The pound had its biggest monthly loss against the euro in two years in May and also lost against the dollar, whacked by risk aversion amid the Brexit impasse.
It is still unclear how, when or even if Britain will leave the EU almost three years since Britons voted in a referendum to part ways. The two sides are currently due to divorce on Oct. 31, later than the original March 29 deadline.
If the country leaves without a deal, foreign exchange strategists polled by Reuters on May 30-June 5 were almost unanimous in saying the pound would tumble.
Currently hovering around $1.27, median forecasts said cable would trade between $1.15-$1.20 within a month following a no-deal Brexit. Two said it could go as low as parity to the dollar.

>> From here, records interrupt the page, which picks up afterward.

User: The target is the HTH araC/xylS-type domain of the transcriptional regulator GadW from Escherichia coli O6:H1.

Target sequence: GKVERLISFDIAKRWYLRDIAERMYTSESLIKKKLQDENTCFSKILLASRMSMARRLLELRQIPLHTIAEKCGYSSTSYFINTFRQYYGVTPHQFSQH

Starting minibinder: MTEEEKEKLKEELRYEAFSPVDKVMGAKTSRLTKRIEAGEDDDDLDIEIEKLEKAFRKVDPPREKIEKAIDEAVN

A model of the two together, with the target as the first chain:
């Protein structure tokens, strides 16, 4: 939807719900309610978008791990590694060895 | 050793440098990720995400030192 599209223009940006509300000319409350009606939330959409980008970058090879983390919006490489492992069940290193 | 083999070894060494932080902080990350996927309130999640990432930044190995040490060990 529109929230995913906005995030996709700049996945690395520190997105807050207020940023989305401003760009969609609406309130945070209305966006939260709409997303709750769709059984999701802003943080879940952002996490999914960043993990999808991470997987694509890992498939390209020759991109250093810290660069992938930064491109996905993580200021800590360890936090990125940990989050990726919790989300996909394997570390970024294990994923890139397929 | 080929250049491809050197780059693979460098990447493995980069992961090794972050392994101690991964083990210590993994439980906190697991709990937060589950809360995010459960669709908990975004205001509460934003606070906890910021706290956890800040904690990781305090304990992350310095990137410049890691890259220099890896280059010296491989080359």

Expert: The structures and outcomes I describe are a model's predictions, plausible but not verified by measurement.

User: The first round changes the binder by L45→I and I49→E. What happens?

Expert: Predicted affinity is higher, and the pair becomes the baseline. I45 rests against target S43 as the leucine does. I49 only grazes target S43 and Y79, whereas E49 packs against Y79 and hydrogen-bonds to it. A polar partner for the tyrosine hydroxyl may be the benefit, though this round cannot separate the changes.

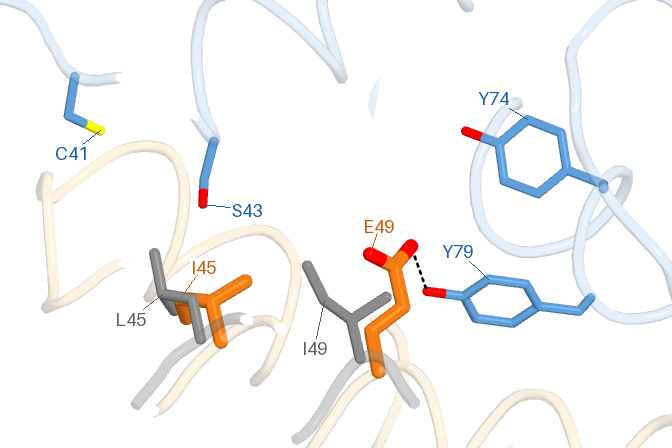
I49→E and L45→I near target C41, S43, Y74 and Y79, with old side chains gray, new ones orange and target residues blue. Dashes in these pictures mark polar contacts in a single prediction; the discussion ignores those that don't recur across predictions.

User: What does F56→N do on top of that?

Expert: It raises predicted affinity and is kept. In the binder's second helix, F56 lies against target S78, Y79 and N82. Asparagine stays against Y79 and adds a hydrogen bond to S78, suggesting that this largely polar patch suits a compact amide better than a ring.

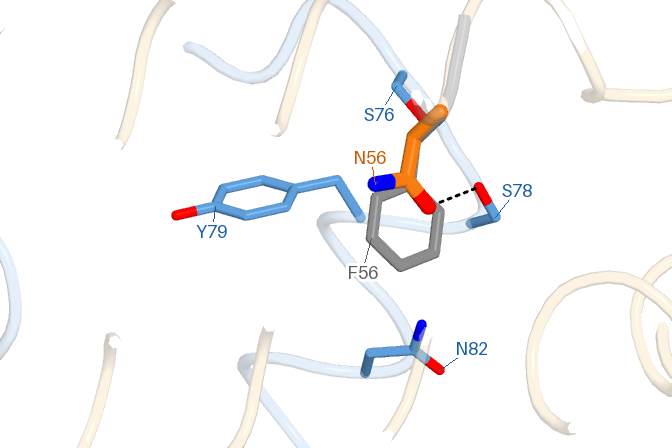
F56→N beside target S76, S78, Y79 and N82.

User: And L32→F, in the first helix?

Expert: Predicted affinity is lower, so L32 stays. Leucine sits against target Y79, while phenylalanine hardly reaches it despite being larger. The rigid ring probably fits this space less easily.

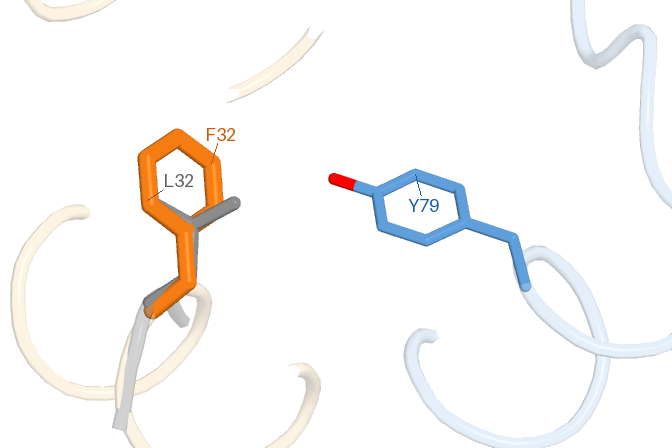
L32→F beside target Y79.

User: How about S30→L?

On Wednesday one euro was worth about 88.6 pence, but the median trading range was 91-96p in a no-deal scenario. Almost half of respondents said the euro could strengthen to one pound or beyond.
“The risk of a no-deal Brexit is rather limited in reality but it would be catastrophic if it actually happens,” said Everett Brown at IDEAglobal.
Boris Johnson, a former London mayor who was the face of the official 2016 campaign to leave the EU, is favourite to replace Theresa May as British prime minister. May announced last month she would quit the top job over her failure to deliver Brexit.
Johnson, who served as foreign minister in May’s cabinet until his resignation last summer over her Brexit proposals, takes a more hardline stance on the issue and has said Britain must leave the EU on Oct. 31 “deal or no deal”.
Still, Reuters polls of economists taken since the June 2016 referendum have consistently said the two sides would part ways with a deal agreed and median forecasts in the wider poll of around 60 strategists predict that sterling will strengthen.
One pound will be worth $1.27 in a month, in six months it will get you $1.30 and in a year will be over 5% stronger at $1.34. But that is still well below the $1.50 where it was trading before the June 2016 referendum to leave the EU.
“We still see an orderly Brexit resolution in 1H20 as more likely, hence we remain bullish on sterling in the medium term,” Morgan Stanley strategists told clients in a note.
Those median forecasts are a touch weaker than those given a month ago. The downgrade for sterling comes despite growing expectations that the U.S. Federal Reserve will soon follow other central banks and start cutting interest rates.
In contrast, the Bank of England was still narrowly expected to raise borrowing costs early next year in a Reuters poll taken last month.
The European Central Bank’s interest rates are going nowhere anytime soon, another Reuters poll found, and its next move will be to tweak its forward guidance to more easing.
So it was a similar strengthening story against the euro. The one, six and 12-month forecasts were 88.0p, 86.3p and 86.0p respectively.